The study done by Schaaf and Wheeler listed the 35 culverts analyzed, with 17 undersized. Five of these were a high priority, including those under St. Andrews Drive, Camino Pablo, Woodford Drive and the Hacienda de las Flores property. One solution proposed by the consultant was daylighting or uncovering the culverts. The report also identified several neighborhood drain collectors that did not have the capacity to handle a 10-year flood (see http://www.moraga.ca.us/council/meetings/2015/070815/TC-070815_XI_B_StormDrainMasterPlan.pdf).
When Kwan presented the storm drain plan to the council, members approved it but recognized that there were no funds for it at that time. They decided that the first tasks were to determine ownership of pipes and culverts, and to conduct a community needs survey, which includes funding of the town's storm drain system needs. Schaaf and Wheeler is contracted to complete the easement research for storm drain pipes and culverts to determine responsibility.
Storm drain repairs are part of this year's paving program; they include those located on Alderbrook Place, Del Monte Way, Natalie Drive and Scofield Drive. Kwan confirmed that next year's paving program will address locations on Bollinger Canyon Road and Corliss Drive.
The study also showed that the creeks that run in daylight have enough capacity, provided that the neighbors do their cleanup work. A simple stroll on the Lafayette-Moraga Regional Trail behind Saklan School raises doubts regarding the cleaning up of at least a portion of the Moraga Creek: tree trunks and debris clutter the stream and branches have started to pile under the Canyon Bridge. "In the case of the creek by the bike trail near School Street, the town is in the process of notifying residents, to reiterate their responsibility of maintaining their creeks as it has been theorized to be an El Niño year," confirmed Kwan.
"We handed out information on how to prepare for storms at the Community Faire and Pear and Wine Festival and shared information through articles in the Town Crier and About Town," said Kwan, adding that the town did its homework, cleaning rain gutters on all municipal buildings, and delaying the reconstruction of Rheem Boulevard and repair of its underlying slides in order to minimize water erosion.
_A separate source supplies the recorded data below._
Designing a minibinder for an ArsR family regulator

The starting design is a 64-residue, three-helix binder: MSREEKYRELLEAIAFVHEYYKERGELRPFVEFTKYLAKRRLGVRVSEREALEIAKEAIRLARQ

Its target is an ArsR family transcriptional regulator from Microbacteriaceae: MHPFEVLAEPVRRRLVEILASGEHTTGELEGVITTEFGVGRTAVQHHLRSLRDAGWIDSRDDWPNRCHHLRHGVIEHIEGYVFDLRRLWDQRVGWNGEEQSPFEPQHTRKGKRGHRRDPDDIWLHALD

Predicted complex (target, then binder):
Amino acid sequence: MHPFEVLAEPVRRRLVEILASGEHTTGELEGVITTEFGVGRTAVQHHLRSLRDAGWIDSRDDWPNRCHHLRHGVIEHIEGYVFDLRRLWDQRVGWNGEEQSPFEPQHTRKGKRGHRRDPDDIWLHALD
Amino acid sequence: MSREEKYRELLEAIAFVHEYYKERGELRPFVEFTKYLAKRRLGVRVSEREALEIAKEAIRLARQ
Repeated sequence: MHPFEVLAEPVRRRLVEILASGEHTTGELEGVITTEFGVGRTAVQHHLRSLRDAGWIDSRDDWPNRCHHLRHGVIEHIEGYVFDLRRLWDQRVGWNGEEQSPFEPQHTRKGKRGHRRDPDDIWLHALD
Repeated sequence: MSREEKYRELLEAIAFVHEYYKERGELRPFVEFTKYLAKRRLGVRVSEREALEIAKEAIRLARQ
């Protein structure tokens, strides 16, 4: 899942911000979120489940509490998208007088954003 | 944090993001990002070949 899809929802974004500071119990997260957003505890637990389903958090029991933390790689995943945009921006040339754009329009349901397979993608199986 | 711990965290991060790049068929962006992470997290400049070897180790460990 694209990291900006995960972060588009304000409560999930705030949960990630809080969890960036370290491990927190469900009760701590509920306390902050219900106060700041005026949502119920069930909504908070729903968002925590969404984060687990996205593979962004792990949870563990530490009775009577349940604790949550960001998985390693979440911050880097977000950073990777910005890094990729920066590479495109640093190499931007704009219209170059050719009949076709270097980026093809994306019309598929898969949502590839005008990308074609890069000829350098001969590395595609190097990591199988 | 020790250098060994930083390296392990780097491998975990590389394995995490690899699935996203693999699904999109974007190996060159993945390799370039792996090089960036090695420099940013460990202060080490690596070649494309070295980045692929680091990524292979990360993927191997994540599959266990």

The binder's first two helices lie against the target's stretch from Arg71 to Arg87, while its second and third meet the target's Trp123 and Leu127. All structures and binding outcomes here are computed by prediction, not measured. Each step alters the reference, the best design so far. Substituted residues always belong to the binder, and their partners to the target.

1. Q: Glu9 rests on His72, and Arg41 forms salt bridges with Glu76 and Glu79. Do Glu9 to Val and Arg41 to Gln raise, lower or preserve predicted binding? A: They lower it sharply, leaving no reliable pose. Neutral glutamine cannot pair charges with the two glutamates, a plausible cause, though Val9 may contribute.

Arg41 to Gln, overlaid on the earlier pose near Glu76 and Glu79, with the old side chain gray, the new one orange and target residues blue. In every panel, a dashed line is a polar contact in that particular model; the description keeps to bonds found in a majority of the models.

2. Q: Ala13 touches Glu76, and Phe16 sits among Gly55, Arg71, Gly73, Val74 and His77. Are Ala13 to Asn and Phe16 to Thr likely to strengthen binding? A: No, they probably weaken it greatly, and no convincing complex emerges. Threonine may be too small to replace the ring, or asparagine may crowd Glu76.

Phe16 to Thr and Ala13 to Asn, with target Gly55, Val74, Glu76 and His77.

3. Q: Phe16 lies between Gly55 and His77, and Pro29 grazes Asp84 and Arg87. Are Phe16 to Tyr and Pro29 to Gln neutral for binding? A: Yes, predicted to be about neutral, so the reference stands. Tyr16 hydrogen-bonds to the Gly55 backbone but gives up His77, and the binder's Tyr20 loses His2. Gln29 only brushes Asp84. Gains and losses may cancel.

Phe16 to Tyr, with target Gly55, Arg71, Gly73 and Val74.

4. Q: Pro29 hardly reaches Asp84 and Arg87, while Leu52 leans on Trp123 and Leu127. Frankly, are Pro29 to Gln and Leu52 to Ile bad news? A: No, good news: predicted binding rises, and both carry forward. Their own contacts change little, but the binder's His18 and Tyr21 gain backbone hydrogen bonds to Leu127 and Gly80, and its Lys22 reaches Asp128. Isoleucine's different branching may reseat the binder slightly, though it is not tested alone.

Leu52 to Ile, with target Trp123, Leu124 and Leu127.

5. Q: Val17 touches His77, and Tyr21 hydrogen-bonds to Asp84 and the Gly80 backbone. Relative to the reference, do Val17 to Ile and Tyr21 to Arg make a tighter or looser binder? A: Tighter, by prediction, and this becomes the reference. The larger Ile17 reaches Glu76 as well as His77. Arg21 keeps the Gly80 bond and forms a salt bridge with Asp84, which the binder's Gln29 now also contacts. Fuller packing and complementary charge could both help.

Lamorinda is also strengthening its capacity to respond to emergencies. "We are working on disaster drills with Lafayette and Orinda to test emergency radio systems," explained Kwan. "We have done extensive emergency preparedness training with Saint Mary's College and Moraga-Orinda Fire District for all the staff and town council over the past three years, and coordinated training efforts with Orinda and Lafayette last year." The town also completed a Field Operations Center with needed emergency technology and communications at 335 Rheem Blvd. and has procured multiple yards of fill sand and empty sandbags at station 41, located at 1280 Moraga Way. "Residents are asked to take only what they need," said Kwan.